Эскуриал, как из души, опять ворота растворяет,
хоть день за нами не плывёт и клики птичьи не иссякли.
По небу горные леса слились пологими валами,
и дальним будто тянет морем, пока не грохнули
затворы, пока не встала в рост стена
за всякой стылою стеною, пока пустоты не
проглотят себе враждебные шаги.
Эскуриал,
как судный путь, начнётся чудищем собора.

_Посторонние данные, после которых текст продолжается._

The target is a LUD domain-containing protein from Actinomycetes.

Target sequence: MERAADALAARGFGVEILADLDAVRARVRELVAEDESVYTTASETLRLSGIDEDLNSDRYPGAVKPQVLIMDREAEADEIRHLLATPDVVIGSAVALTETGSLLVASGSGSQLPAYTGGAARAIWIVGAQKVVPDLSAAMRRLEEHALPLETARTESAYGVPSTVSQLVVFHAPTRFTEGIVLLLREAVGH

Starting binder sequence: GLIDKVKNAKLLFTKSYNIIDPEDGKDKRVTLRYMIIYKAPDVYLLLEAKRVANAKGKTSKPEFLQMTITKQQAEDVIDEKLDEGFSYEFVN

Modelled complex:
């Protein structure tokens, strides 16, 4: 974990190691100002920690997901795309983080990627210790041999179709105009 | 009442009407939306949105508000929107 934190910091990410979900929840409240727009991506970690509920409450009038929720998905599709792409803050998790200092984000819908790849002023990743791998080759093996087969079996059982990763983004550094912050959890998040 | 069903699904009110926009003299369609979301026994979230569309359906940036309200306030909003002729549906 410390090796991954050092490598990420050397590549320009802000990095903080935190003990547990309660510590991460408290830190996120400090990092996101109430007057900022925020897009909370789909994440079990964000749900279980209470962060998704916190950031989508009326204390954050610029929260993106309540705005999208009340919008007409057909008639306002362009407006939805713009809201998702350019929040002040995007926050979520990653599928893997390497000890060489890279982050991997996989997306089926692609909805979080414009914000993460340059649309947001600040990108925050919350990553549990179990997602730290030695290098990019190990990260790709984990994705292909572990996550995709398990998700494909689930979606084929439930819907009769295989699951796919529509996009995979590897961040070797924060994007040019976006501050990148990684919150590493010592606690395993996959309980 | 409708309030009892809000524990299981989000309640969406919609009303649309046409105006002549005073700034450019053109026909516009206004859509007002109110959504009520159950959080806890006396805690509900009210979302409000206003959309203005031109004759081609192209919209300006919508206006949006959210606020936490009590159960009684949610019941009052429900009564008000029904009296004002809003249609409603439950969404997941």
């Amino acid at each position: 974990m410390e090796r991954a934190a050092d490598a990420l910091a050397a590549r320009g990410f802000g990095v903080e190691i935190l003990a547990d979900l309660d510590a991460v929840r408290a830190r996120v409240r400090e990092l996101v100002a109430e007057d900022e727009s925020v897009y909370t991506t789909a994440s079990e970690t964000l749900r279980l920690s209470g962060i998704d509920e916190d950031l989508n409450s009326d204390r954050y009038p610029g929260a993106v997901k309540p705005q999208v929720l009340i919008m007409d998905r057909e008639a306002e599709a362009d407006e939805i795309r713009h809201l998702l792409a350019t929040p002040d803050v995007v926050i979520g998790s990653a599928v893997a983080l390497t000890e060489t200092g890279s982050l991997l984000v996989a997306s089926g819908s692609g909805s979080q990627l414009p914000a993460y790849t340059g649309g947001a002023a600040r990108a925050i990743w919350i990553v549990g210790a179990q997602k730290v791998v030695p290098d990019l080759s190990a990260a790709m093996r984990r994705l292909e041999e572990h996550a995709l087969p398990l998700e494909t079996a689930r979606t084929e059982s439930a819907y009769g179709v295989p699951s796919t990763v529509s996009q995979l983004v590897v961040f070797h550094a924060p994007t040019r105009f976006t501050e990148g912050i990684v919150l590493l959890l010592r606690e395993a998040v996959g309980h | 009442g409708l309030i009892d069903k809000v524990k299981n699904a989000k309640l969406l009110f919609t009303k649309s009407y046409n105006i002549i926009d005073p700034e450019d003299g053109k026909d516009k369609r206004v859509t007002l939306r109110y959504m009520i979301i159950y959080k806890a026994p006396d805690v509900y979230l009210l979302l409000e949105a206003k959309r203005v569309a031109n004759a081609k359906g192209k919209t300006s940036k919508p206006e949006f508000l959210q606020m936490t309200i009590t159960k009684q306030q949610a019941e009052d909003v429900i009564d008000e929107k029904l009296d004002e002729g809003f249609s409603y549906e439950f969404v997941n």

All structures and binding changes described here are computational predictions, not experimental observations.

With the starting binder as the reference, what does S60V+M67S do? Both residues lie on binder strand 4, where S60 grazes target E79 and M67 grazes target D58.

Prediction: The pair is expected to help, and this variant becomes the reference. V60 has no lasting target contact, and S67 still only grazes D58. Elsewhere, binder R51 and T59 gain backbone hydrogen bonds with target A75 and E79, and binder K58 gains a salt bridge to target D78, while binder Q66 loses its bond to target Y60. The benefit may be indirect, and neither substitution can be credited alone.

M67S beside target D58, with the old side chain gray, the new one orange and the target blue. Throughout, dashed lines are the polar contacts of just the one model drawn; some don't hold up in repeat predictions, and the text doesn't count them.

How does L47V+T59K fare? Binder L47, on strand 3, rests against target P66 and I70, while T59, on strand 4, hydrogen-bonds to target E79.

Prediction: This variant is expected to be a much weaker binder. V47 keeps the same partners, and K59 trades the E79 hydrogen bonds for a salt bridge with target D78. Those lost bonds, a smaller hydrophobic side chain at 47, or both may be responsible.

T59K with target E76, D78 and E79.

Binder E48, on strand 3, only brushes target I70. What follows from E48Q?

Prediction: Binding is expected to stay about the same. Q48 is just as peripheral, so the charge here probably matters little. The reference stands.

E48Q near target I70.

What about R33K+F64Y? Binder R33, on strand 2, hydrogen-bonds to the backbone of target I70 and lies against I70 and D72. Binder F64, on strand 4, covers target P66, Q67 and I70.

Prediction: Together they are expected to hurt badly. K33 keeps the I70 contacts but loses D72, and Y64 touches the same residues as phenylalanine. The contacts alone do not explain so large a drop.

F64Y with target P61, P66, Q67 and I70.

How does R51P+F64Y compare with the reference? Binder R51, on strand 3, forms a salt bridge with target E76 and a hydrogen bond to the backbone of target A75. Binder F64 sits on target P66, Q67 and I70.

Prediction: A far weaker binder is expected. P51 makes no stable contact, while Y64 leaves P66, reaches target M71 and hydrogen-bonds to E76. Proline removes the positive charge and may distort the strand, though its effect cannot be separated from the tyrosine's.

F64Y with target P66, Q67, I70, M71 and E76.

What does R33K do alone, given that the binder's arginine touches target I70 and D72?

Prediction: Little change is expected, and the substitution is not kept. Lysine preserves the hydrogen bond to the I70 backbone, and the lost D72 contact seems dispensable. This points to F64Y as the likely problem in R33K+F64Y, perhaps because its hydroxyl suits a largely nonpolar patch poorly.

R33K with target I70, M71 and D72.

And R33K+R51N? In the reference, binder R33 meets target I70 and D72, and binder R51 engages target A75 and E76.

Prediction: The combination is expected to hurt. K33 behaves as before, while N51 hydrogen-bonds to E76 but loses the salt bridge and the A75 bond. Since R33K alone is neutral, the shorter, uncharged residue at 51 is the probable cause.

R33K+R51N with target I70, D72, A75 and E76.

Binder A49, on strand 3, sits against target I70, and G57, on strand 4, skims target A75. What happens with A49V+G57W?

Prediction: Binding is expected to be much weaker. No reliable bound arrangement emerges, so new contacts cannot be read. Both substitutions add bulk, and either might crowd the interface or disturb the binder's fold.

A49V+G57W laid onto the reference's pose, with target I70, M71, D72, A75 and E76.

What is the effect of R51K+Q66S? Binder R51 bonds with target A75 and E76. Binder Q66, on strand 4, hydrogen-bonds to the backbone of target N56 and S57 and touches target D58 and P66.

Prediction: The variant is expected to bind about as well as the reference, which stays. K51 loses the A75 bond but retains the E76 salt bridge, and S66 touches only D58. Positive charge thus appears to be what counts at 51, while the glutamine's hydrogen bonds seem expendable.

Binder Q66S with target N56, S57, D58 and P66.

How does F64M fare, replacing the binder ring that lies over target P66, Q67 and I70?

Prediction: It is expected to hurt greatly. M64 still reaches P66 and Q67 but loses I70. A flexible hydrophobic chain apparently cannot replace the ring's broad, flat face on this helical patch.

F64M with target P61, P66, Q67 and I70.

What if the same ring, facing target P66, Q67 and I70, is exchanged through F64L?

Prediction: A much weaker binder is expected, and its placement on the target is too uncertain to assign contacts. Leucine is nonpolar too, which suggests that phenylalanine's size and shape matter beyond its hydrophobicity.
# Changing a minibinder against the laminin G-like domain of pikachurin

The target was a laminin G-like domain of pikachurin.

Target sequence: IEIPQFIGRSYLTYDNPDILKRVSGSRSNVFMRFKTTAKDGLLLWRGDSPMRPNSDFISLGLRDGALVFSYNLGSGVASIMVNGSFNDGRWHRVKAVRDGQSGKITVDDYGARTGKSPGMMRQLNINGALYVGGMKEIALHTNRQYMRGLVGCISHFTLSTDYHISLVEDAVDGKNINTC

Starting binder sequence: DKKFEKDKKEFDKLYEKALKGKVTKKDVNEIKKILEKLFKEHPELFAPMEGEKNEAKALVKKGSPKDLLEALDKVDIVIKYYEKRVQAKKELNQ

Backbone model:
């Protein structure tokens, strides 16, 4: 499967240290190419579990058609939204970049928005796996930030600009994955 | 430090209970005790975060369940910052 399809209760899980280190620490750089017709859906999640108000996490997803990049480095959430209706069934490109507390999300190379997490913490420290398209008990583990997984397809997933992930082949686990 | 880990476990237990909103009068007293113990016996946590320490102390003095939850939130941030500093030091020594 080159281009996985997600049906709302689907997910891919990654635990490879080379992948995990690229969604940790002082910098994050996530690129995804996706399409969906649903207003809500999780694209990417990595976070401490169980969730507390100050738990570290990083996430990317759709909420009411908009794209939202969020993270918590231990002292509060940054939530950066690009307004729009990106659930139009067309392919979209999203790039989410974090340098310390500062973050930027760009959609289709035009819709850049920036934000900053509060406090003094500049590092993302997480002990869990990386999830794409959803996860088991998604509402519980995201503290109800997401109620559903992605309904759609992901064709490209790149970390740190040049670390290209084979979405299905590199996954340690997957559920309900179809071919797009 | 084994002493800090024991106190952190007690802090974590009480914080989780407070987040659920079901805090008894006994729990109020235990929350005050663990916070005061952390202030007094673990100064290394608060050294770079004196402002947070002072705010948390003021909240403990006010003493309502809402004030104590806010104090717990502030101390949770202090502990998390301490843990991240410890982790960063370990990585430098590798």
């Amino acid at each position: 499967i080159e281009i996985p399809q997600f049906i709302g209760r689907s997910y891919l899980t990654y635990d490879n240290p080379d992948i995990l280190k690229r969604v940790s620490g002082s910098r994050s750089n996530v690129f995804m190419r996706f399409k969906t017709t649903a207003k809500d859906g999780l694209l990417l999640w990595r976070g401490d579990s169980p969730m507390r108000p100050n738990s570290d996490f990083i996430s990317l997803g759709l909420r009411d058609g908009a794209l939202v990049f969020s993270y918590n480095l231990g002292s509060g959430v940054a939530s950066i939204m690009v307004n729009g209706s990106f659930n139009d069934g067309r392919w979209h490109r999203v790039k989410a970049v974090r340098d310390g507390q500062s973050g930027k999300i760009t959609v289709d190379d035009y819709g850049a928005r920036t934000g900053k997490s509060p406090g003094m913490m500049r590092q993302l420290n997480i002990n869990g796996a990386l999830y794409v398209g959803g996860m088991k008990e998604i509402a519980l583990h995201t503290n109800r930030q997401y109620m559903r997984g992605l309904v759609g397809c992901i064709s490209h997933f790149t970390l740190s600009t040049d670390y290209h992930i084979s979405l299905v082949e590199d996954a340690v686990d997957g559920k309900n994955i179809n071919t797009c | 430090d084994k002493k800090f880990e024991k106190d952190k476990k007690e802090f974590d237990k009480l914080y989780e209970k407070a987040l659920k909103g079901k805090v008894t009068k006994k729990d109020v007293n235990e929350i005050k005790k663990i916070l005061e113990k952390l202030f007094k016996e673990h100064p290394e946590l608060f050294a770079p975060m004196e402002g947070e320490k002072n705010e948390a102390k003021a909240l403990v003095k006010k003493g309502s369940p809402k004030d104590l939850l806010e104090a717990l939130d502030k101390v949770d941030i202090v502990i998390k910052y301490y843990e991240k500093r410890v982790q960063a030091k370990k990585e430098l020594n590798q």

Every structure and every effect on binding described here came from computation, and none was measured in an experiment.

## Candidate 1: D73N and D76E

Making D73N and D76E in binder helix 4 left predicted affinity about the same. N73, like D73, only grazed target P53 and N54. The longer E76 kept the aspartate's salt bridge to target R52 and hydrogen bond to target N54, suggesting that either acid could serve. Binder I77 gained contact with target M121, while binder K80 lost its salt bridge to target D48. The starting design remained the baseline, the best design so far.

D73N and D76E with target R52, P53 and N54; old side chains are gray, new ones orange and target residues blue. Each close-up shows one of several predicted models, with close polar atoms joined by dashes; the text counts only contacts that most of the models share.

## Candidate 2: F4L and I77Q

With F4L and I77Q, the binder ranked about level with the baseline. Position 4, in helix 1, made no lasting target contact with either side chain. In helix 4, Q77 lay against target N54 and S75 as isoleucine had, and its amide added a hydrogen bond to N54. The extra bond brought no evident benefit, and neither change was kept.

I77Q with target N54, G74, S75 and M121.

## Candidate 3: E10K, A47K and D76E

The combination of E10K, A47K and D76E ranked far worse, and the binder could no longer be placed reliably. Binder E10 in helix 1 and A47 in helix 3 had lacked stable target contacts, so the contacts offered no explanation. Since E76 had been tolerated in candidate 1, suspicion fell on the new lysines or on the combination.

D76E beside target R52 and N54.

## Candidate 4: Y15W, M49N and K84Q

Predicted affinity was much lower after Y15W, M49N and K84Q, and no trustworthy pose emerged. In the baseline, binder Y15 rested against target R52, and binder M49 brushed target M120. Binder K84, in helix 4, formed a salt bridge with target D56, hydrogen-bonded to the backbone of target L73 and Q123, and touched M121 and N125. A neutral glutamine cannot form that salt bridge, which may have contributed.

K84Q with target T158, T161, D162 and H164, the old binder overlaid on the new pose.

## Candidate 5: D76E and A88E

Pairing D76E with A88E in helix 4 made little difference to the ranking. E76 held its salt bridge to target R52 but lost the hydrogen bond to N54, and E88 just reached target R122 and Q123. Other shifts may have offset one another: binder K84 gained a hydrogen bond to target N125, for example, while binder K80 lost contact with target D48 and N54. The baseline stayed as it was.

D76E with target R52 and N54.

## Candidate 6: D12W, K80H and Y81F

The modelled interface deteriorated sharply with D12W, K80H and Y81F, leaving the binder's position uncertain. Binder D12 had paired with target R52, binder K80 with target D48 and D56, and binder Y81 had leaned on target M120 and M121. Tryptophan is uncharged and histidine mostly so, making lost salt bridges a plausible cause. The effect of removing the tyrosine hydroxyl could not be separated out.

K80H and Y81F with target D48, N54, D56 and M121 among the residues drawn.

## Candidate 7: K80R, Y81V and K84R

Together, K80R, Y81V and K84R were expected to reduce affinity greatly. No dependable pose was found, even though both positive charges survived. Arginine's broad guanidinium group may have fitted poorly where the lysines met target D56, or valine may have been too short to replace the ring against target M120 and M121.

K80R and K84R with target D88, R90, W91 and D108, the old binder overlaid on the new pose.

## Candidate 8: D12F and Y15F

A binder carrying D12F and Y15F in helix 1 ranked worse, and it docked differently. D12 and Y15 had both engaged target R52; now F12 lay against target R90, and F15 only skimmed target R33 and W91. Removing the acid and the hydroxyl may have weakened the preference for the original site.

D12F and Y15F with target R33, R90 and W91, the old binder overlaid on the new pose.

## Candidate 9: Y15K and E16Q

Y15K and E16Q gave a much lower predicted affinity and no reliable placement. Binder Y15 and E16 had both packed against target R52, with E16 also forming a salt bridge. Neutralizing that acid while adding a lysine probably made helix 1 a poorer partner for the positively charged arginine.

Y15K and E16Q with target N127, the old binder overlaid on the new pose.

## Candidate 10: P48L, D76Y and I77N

Крутые рёбра – скал иль стен? – взлетели вдруг
из преисподней. А там, в потухшей вышине,
клубятся с плеском одеянья в цветном, горячечном
кипенье: зелёный, алый, глупо-голубой и розовый
и райски васильковый.
Теперь, скользя по лестнице
покатой (как тянет прорубь эта!) – туда, где факелы
сгустили черноту, где полых три лежат
на львиных лапах гроба – средь непустых гробов,
гробов, гробов. «Иссякли дни. И вот ничто,
ничто, ничто не в помощь…» Ещё: «Как тот блажен,
кто награждён был тут достойною супругой».
Инфант, инфанта – дети Леоноры: кто замертво
родились – безымянны. Порожних ям на десять
поколений – без эпитафий и гербов.
И вот
на мраморной подушке полуприкрытые глаза.
Меча не сжали склеенные пальцы… Прощайте,
Дон Хуан Австрийский. Я вовсе не умею умирать.
Но вы из тени сей, где вам не спится, герцог
лунолобый, мой сон не проплывёте в час, когда
ворота настежь растворяет моей души Эскуриал.